We’ve had an abundance of rain this year, so why should fall be any different? Here is what can happen the day after the water falls: beauty and whimsy and gorgeous enchantment. I don’t often plant impatiens, and in all honesty this little pot of them went largely unnoticed and unwatered on our back patio. Not that water was ever needed (see aforementioned rain situation). The pink catmint flowers seen below also enjoyed a banner year in their typically sunny location, which this year was over-run with, you guessed it, rain. No matter – this is the end result, and it’s pretty enough to almost make up for the weather.
This Japanese hot pot recipe ushers in the official fall soup season. On a recent rainy and gray day I prepared this simple but satisfying meal, which I like to serve with a couple of seven-minute eggs for protein. Fill it with any of the greens you like – I opted for bok choy this time around since that’s what Andy had stocked in the fridge. Kale and spinach work equally as well, though the latter will all but melt into the stock. I prefer the hardier stock of the kale, or the sturdy stems of the bok choy.

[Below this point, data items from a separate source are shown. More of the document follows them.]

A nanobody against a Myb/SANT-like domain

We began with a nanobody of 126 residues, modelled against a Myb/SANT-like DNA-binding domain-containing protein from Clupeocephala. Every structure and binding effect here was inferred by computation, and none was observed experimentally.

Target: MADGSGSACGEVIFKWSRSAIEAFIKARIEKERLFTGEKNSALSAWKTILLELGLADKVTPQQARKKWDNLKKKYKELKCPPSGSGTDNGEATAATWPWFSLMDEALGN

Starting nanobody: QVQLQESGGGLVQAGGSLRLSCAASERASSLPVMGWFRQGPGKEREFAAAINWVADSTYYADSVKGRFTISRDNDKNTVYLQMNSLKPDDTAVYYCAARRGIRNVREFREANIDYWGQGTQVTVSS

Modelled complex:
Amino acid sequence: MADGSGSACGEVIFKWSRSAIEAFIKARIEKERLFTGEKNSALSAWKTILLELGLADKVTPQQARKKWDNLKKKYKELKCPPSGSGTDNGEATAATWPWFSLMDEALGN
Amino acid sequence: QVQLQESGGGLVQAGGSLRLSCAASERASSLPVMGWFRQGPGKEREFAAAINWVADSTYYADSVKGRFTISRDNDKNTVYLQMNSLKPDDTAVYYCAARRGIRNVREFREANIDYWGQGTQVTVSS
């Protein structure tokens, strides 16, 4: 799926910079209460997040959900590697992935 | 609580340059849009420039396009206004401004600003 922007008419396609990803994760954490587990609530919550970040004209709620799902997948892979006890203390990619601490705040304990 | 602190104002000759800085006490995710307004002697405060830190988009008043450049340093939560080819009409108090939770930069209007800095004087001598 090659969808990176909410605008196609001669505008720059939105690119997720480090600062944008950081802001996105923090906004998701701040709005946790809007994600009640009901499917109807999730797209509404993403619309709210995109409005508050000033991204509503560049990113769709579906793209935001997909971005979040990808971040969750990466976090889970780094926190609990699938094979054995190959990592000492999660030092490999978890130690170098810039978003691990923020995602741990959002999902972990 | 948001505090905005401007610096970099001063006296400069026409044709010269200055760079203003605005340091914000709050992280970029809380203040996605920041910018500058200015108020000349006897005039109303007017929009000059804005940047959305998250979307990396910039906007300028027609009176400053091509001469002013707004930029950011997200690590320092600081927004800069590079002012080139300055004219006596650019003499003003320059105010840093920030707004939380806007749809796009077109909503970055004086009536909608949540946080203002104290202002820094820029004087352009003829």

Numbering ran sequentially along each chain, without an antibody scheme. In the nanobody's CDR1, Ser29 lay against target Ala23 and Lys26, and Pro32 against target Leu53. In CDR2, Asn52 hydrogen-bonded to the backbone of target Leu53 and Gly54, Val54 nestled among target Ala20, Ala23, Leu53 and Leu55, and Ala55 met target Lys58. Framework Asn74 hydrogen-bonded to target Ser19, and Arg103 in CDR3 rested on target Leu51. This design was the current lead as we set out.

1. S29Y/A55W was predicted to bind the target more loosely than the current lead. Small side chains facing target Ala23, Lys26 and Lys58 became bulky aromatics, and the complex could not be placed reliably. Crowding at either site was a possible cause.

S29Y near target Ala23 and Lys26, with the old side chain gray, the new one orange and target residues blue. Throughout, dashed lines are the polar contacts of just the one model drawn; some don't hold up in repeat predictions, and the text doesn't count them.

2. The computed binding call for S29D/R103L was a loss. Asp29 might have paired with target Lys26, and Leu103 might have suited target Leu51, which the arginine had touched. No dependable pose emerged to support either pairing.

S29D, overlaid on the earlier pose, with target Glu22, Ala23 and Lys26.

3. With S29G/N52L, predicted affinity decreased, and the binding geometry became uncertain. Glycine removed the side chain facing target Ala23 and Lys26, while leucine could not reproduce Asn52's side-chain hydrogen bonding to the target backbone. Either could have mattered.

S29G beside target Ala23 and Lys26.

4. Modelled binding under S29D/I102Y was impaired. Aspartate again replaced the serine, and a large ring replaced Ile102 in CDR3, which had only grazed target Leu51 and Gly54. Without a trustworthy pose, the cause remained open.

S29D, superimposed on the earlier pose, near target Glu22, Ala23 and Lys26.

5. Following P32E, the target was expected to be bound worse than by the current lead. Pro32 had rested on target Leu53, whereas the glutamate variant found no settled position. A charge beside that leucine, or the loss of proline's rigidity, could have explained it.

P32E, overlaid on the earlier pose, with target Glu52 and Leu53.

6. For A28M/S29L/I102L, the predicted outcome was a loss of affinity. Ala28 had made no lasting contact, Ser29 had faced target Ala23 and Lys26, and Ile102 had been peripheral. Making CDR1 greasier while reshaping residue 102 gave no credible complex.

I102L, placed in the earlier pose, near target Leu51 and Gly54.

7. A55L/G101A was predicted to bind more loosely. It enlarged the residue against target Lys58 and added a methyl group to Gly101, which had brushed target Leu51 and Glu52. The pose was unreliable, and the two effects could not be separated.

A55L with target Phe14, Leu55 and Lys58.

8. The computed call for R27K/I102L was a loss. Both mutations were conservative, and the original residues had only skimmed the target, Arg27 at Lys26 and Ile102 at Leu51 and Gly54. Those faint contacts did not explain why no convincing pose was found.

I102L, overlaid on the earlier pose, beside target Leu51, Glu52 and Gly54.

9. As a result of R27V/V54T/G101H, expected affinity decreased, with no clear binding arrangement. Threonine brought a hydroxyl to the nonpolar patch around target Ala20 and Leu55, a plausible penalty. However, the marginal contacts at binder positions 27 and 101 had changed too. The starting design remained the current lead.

The mushrooms give it an earthy richness, as done the miso hidden in the stock. A generous helping of sliced daikon gives a bright white half-moon accent to many of the spoonfuls. My favorite part is the skin-on buttercup squash, which I microwave for a few minutes before cutting and dumping into the pot. The skin softens to something edible and fine.
Some Pacific seaweed gives it that essence of ocean that I so often desire, and a few teaspoons of mirin round out the flavors at hand. Simple and substantial, this one works on the coldest evenings, and will be a staple seeing us through the winter. I don’t want to think about that yet, so for now let’s just enjoy the sight, scent, and taste of soup on a fall night.

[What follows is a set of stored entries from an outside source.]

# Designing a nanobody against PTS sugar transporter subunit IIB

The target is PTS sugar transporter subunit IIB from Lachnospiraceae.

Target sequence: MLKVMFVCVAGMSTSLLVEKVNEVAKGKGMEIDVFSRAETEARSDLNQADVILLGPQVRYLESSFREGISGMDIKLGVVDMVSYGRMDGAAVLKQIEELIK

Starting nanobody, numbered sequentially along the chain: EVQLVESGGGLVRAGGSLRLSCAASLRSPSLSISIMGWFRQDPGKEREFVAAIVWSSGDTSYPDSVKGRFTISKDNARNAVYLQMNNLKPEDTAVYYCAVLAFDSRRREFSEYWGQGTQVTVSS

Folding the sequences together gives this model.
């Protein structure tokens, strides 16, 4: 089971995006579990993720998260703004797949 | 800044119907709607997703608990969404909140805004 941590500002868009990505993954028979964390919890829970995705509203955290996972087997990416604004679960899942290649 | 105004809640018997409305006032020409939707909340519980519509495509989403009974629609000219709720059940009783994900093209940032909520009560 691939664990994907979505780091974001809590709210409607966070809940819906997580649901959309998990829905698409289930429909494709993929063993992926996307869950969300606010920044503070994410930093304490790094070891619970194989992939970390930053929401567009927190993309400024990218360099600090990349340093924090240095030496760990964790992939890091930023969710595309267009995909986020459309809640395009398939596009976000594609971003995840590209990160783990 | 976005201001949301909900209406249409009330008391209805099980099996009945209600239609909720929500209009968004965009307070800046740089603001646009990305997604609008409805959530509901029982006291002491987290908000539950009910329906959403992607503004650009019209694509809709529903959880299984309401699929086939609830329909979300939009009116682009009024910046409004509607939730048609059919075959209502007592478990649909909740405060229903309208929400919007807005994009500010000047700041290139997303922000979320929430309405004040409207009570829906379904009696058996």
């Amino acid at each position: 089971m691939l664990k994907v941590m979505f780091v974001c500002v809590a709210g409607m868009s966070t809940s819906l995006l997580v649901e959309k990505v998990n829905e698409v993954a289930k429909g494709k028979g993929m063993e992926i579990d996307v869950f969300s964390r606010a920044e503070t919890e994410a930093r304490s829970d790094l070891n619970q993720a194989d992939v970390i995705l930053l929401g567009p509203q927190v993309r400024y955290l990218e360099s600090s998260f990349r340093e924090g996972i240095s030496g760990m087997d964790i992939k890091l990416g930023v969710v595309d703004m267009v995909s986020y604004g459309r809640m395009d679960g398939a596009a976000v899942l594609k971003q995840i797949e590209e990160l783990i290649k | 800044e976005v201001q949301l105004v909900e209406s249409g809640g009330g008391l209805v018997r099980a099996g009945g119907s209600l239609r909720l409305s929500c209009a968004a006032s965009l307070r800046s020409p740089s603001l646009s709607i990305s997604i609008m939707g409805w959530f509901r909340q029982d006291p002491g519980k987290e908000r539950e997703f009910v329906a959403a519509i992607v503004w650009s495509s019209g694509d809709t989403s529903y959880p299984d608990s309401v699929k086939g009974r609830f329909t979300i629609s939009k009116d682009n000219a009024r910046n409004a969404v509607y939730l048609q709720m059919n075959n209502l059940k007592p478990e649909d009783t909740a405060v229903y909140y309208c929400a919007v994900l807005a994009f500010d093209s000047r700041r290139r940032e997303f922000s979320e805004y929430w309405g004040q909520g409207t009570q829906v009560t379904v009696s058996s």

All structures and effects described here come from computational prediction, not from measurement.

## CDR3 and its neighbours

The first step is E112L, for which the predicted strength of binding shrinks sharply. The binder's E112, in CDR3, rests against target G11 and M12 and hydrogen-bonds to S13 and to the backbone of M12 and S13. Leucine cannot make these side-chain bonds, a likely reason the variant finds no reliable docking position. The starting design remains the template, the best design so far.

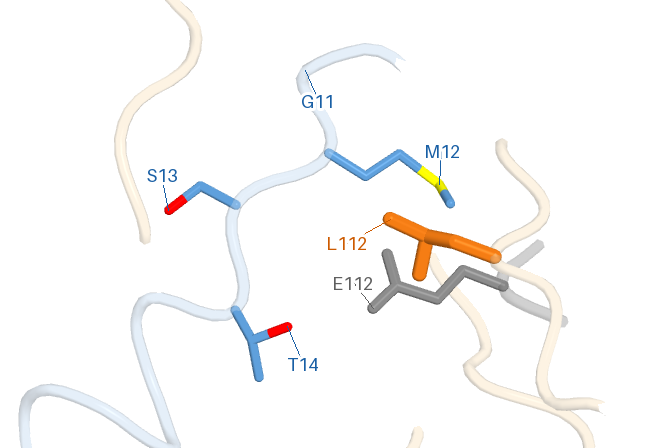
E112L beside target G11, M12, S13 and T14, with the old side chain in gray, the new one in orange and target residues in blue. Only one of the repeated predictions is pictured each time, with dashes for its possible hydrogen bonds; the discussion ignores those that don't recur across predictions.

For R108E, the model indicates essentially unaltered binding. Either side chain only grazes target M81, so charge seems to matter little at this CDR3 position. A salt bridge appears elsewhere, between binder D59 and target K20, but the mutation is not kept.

Having recently finished up this year’s Fall Treasure Hunt weekend, I was compelled to take a rare look back at our interactions with the Ilagan twins, so I found these photos of Uncle Andy with Noah and Emi in years gone by. It’s amazing how quickly they are growing up, and how much we are evolving in the process. Just a few short years ago we could throw them easily around in the pool, and they could barely reach the counter-top of the kitchen.
Now they almost look like young adults in comportment and carriage, and I want to go back just a couple of years, not only for their youth but for our younger years. I only indulge in such maudlin sentiments for a brief moment, and then I’ll be back in the mindfulness that focuses most on the present, and all the wonder and joy that can be found in the here and now. The twins represent that passage of time in ways that are bittersweet and contemplative, providing a pause in the relentless tick of the clock.